Stored items from a collection
·····

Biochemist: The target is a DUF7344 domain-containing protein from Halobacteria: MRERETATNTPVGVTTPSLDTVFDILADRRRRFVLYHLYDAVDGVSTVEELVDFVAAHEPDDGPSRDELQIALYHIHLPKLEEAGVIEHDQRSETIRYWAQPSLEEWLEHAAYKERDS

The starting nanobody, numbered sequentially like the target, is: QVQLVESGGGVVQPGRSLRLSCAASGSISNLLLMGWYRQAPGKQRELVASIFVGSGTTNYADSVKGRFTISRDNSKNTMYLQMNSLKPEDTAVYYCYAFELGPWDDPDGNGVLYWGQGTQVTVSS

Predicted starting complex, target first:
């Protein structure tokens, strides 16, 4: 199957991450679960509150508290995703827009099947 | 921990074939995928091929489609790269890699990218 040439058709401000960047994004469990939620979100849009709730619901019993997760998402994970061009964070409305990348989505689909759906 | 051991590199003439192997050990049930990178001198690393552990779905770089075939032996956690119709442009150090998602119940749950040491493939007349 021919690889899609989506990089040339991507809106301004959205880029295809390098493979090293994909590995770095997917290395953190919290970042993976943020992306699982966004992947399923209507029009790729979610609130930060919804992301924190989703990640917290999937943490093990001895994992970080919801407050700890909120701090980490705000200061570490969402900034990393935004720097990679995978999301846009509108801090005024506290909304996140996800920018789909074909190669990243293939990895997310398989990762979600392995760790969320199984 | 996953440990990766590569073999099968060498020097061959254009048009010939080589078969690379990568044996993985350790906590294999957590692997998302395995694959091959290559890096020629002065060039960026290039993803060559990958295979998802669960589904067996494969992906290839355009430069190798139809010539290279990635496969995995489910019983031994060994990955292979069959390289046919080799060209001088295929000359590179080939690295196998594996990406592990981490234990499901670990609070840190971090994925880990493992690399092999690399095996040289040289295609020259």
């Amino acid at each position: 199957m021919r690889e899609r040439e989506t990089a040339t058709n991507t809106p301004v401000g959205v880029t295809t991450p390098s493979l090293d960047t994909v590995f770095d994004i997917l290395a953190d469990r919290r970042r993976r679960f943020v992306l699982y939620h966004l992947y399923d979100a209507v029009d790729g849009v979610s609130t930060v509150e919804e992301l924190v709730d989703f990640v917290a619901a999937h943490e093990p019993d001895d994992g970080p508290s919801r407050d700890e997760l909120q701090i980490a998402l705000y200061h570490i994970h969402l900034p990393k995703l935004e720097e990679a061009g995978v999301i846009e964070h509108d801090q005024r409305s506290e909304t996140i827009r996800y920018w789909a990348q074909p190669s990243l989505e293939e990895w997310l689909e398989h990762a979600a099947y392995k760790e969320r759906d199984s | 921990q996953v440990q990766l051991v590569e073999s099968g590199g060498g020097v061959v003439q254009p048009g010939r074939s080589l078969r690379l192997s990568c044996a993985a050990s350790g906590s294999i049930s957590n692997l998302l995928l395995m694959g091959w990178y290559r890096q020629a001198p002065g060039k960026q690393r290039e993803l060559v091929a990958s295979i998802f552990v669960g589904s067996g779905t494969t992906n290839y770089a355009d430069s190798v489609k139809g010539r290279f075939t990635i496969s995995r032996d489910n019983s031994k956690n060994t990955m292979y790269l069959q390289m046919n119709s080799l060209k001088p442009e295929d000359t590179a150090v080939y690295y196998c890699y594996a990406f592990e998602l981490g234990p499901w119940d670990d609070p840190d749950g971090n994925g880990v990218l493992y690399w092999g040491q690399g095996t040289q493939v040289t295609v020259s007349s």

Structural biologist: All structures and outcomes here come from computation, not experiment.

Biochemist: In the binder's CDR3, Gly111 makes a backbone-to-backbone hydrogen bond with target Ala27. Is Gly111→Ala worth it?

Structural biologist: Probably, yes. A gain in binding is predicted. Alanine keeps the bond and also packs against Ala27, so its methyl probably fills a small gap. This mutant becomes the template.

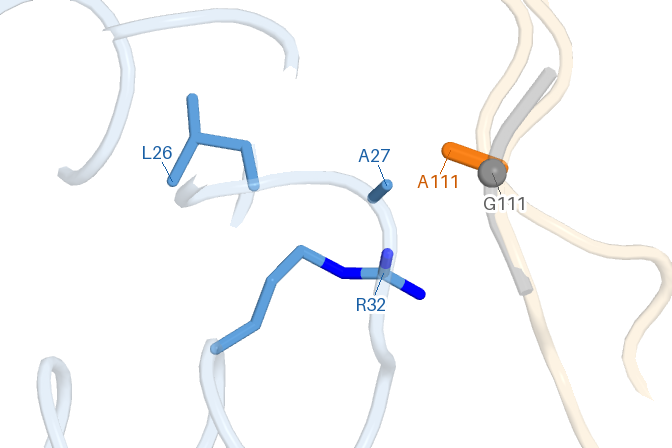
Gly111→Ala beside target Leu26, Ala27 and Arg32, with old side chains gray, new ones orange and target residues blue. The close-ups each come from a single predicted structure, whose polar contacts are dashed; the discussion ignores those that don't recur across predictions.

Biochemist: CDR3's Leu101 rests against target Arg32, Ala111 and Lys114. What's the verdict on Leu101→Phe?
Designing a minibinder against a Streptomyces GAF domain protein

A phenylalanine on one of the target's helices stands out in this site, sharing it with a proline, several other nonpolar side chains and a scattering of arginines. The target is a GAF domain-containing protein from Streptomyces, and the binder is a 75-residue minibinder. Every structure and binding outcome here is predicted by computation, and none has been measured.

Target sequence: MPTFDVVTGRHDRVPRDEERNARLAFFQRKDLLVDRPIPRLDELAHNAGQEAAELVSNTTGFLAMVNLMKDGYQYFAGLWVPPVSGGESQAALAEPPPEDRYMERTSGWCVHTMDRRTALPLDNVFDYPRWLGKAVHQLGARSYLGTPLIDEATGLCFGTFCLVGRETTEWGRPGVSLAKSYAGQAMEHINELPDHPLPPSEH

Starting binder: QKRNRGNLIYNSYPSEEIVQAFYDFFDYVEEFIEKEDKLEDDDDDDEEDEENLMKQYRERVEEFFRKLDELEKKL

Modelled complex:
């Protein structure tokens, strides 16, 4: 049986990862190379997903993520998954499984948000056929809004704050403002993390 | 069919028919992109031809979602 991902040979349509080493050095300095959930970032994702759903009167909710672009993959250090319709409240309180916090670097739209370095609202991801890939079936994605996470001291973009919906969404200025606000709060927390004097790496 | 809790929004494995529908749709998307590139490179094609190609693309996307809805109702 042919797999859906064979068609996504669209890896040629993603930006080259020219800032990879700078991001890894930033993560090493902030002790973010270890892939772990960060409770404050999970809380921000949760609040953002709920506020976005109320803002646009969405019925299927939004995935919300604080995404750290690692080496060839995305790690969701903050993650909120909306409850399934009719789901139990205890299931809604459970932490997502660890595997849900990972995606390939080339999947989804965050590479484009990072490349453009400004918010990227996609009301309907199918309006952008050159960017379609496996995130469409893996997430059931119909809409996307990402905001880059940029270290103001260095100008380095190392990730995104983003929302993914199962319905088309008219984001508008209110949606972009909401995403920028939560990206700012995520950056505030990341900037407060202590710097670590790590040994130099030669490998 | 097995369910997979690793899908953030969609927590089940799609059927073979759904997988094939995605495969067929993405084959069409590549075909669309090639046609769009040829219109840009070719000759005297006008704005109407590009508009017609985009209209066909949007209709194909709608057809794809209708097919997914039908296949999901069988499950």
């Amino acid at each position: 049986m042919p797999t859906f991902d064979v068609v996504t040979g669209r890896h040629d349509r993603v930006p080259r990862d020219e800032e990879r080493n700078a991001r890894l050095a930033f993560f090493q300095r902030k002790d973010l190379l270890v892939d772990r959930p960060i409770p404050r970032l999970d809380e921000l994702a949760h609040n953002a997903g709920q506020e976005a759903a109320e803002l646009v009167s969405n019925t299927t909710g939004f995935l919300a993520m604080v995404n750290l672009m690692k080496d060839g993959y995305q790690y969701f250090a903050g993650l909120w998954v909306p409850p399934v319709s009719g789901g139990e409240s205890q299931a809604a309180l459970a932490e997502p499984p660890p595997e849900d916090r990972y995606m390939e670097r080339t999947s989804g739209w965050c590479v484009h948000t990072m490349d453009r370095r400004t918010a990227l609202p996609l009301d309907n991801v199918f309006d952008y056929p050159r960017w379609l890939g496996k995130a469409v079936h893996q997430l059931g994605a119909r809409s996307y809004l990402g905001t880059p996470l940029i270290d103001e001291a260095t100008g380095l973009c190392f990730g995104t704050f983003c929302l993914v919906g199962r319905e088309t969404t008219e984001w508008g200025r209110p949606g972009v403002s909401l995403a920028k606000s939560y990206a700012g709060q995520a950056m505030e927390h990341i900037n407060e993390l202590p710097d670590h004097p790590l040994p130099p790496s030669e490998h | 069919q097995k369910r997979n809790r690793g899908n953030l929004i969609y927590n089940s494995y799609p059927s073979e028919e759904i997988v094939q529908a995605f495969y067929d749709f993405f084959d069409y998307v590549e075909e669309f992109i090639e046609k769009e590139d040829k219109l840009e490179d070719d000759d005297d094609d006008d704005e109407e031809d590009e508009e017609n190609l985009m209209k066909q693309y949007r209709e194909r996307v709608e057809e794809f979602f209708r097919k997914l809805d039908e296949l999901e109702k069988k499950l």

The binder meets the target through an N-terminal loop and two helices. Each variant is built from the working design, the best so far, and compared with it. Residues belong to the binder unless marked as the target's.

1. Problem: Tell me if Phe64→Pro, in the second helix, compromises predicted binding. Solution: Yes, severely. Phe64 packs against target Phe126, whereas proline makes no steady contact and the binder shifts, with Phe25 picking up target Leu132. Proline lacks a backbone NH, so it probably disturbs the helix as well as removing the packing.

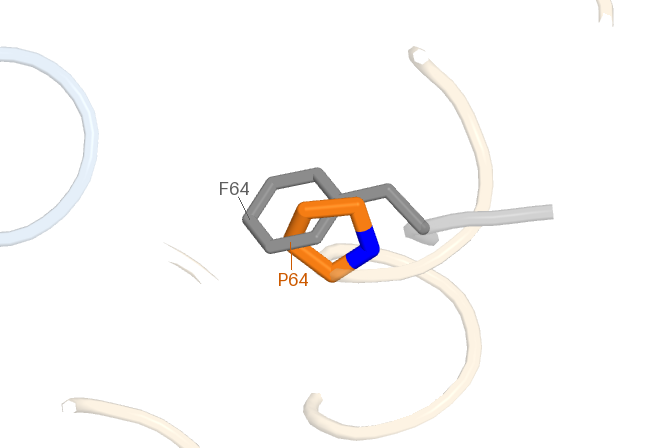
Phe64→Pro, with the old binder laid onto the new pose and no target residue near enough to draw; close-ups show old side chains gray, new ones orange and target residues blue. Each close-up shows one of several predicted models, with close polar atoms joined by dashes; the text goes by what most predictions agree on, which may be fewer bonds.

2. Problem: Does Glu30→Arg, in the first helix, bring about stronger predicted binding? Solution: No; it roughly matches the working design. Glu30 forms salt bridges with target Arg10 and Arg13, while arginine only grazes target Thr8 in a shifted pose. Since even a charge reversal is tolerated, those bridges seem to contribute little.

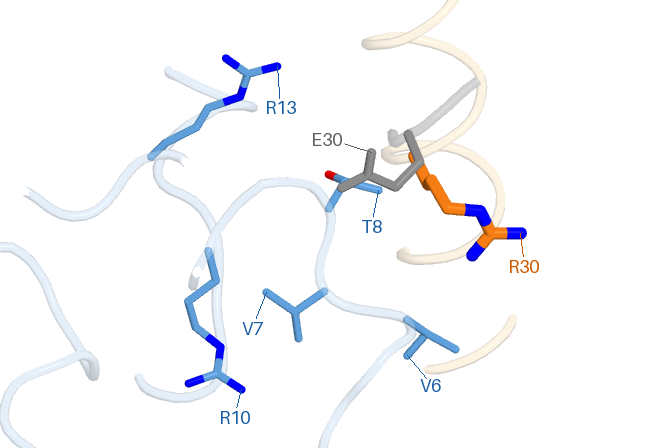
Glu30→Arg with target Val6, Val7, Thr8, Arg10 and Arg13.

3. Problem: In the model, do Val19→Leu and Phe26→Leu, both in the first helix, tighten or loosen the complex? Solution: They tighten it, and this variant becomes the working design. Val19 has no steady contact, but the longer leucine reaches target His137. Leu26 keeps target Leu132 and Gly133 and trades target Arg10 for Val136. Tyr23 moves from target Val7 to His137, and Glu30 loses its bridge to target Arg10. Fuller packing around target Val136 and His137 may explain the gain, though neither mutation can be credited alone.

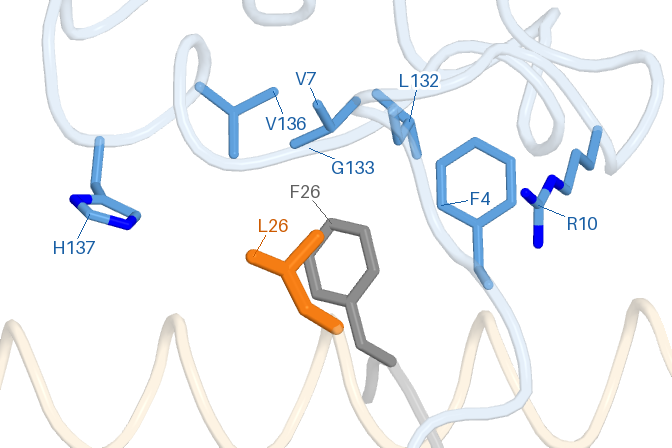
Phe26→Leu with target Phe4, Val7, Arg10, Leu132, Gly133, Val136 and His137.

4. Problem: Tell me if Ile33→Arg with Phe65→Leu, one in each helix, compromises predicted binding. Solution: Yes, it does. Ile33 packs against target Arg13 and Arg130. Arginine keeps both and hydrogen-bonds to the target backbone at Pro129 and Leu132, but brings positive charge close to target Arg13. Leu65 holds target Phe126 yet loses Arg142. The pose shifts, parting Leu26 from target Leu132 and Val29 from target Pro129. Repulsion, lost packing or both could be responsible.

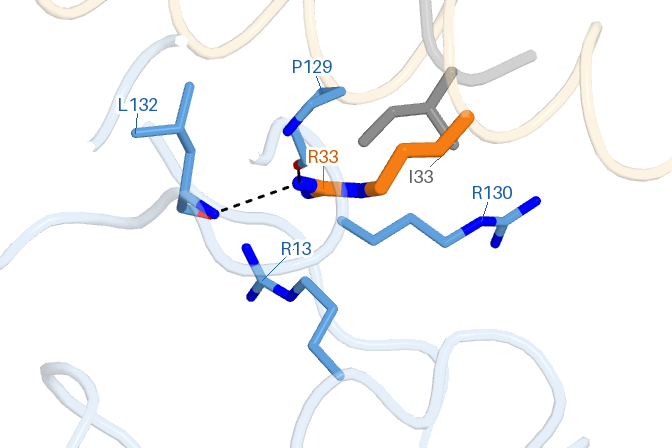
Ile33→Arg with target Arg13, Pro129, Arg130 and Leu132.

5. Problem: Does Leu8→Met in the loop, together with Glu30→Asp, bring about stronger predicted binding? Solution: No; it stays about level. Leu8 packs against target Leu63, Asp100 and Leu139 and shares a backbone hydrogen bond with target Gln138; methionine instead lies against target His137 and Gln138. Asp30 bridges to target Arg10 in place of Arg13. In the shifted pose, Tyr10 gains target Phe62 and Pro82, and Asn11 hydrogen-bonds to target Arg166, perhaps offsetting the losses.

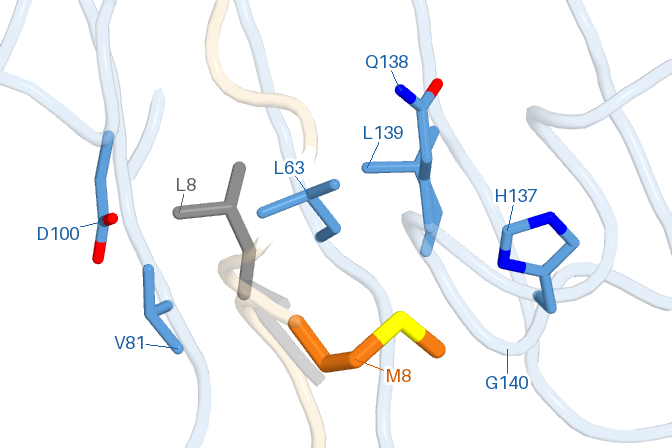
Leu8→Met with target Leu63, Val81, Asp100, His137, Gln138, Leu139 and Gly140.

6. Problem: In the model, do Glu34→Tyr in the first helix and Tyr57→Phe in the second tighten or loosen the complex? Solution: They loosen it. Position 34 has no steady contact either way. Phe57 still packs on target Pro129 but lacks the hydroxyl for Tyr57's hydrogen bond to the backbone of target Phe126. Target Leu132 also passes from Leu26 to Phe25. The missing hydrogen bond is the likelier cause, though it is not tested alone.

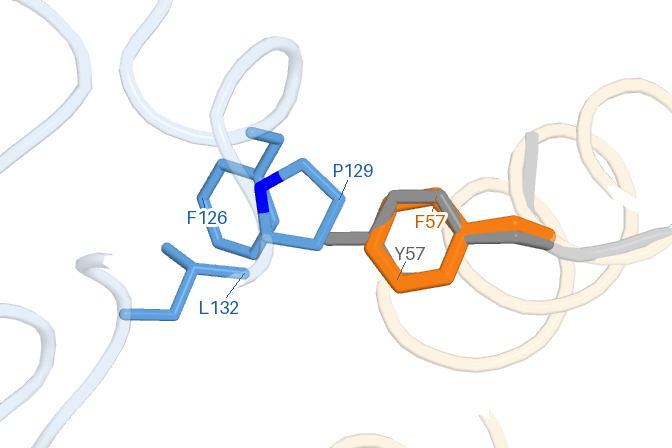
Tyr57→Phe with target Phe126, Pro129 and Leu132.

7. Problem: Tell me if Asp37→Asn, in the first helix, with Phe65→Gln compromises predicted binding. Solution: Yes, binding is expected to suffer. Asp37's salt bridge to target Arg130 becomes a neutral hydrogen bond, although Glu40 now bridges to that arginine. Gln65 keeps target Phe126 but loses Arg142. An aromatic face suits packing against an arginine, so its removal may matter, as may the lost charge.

·····

=== Work item ===
Go through the data and copy every line that includes "stronger".

=== Task output ===
2. Problem: Does Glu30→Arg, in the first helix, bring about stronger predicted binding? Solution: No; it roughly matches the working design. Glu30 forms salt bridges with target Arg10 and Arg13, while arginine only grazes target Thr8 in a shifted pose. Since even a charge reversal is tolerated, those bridges seem to contribute little.
5. Problem: Does Leu8→Met in the loop, together with Glu30→Asp, bring about stronger predicted binding? Solution: No; it stays about level. Leu8 packs against target Leu63, Asp100 and Leu139 and shares a backbone hydrogen bond with target Gln138; methionine instead lies against target His137 and Gln138. Asp30 bridges to target Arg10 in place of Arg13. In the shifted pose, Tyr10 gains target Phe62 and Pro82, and Asn11 hydrogen-bonds to target Arg166, perhaps offsetting the losses.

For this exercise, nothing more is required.